— REQUIRED WORK —
Transcribe the entries exactly as they stand below, passing over any picture.

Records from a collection
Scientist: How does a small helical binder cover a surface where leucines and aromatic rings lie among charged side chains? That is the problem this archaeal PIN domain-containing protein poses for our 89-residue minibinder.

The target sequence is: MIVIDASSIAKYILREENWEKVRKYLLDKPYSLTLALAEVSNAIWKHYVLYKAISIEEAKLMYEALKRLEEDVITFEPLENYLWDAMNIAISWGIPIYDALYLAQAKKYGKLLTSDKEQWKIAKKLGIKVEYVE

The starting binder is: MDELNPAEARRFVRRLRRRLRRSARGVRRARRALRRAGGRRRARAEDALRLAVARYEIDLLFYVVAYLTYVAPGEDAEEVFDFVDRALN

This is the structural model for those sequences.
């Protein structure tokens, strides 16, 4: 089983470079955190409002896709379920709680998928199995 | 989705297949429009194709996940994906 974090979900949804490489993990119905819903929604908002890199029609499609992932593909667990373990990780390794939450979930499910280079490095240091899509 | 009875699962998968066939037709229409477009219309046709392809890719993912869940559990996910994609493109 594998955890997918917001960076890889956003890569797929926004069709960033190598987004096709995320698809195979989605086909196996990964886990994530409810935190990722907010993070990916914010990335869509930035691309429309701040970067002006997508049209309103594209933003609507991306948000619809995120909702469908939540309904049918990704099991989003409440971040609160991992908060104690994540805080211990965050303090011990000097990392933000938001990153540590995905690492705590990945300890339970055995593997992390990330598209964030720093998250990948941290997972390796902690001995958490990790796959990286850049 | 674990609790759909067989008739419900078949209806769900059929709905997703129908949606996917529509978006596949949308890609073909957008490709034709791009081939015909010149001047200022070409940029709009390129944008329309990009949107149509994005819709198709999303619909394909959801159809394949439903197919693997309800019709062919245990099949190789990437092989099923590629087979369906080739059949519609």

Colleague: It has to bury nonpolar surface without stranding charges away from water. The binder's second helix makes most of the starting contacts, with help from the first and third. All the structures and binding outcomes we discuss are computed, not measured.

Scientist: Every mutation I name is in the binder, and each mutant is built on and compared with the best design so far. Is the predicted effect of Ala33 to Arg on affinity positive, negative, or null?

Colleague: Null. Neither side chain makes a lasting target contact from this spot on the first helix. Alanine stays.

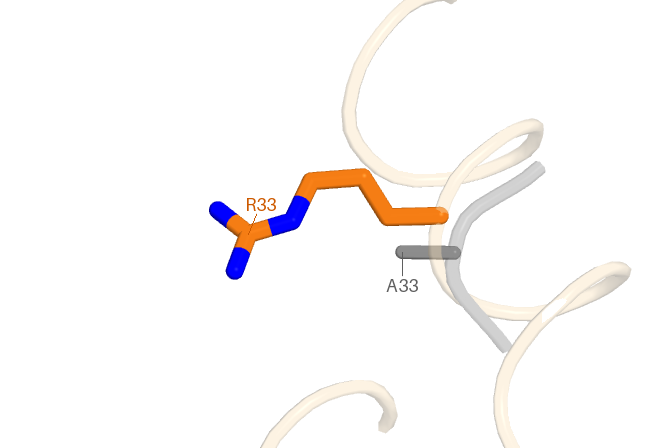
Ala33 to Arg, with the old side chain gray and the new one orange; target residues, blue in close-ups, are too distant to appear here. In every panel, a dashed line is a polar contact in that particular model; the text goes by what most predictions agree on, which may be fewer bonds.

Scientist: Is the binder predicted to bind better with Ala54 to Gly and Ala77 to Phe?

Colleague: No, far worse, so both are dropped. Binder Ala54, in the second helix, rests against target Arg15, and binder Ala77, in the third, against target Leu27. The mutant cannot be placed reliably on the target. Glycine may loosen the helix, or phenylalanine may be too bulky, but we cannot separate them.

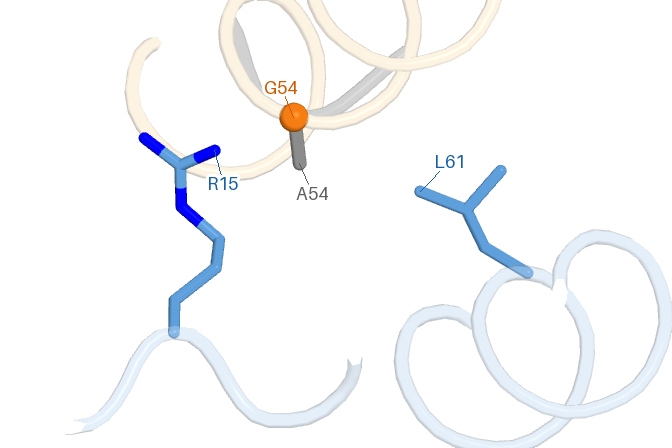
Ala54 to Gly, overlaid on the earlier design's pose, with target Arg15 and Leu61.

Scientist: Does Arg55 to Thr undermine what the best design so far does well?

— WRITTEN RESPONSE —
Scientist: How does a small helical binder cover a surface where leucines and aromatic rings lie among charged side chains? That is the problem this archaeal PIN domain-containing protein poses for our 89-residue minibinder.

The target sequence is: MIVIDASSIAKYILREENWEKVRKYLLDKPYSLTLALAEVSNAIWKHYVLYKAISIEEAKLMYEALKRLEEDVITFEPLENYLWDAMNIAISWGIPIYDALYLAQAKKYGKLLTSDKEQWKIAKKLGIKVEYVE

The starting binder is: MDELNPAEARRFVRRLRRRLRRSARGVRRARRALRRAGGRRRARAEDALRLAVARYEIDLLFYVVAYLTYVAPGEDAEEVFDFVDRALN

This is the structural model for those sequences.
């Protein structure tokens, strides 16, 4: 089983470079955190409002896709379920709680998928199995 | 989705297949429009194709996940994906 974090979900949804490489993990119905819903929604908002890199029609499609992932593909667990373990990780390794939450979930499910280079490095240091899509 | 009875699962998968066939037709229409477009219309046709392809890719993912869940559990996910994609493109 594998955890997918917001960076890889956003890569797929926004069709960033190598987004096709995320698809195979989605086909196996990964886990994530409810935190990722907010993070990916914010990335869509930035691309429309701040970067002006997508049209309103594209933003609507991306948000619809995120909702469908939540309904049918990704099991989003409440971040609160991992908060104690994540805080211990965050303090011990000097990392933000938001990153540590995905690492705590990945300890339970055995593997992390990330598209964030720093998250990948941290997972390796902690001995958490990790796959990286850049 | 674990609790759909067989008739419900078949209806769900059929709905997703129908949606996917529509978006596949949308890609073909957008490709034709791009081939015909010149001047200022070409940029709009390129944008329309990009949107149509994005819709198709999303619909394909959801159809394949439903197919693997309800019709062919245990099949190789990437092989099923590629087979369906080739059949519609």

Colleague: It has to bury nonpolar surface without stranding charges away from water. The binder's second helix makes most of the starting contacts, with help from the first and third. All the structures and binding outcomes we discuss are computed, not measured.

Scientist: Every mutation I name is in the binder, and each mutant is built on and compared with the best design so far. Is the predicted effect of Ala33 to Arg on affinity positive, negative, or null?

Colleague: Null. Neither side chain makes a lasting target contact from this spot on the first helix. Alanine stays.

Ala33 to Arg, with the old side chain gray and the new one orange; target residues, blue in close-ups, are too distant to appear here. In every panel, a dashed line is a polar contact in that particular model; the text goes by what most predictions agree on, which may be fewer bonds.

Scientist: Is the binder predicted to bind better with Ala54 to Gly and Ala77 to Phe?

Colleague: No, far worse, so both are dropped. Binder Ala54, in the second helix, rests against target Arg15, and binder Ala77, in the third, against target Leu27. The mutant cannot be placed reliably on the target. Glycine may loosen the helix, or phenylalanine may be too bulky, but we cannot separate them.

Ala54 to Gly, overlaid on the earlier design's pose, with target Arg15 and Leu61.

Scientist: Does Arg55 to Thr undermine what the best design so far does well?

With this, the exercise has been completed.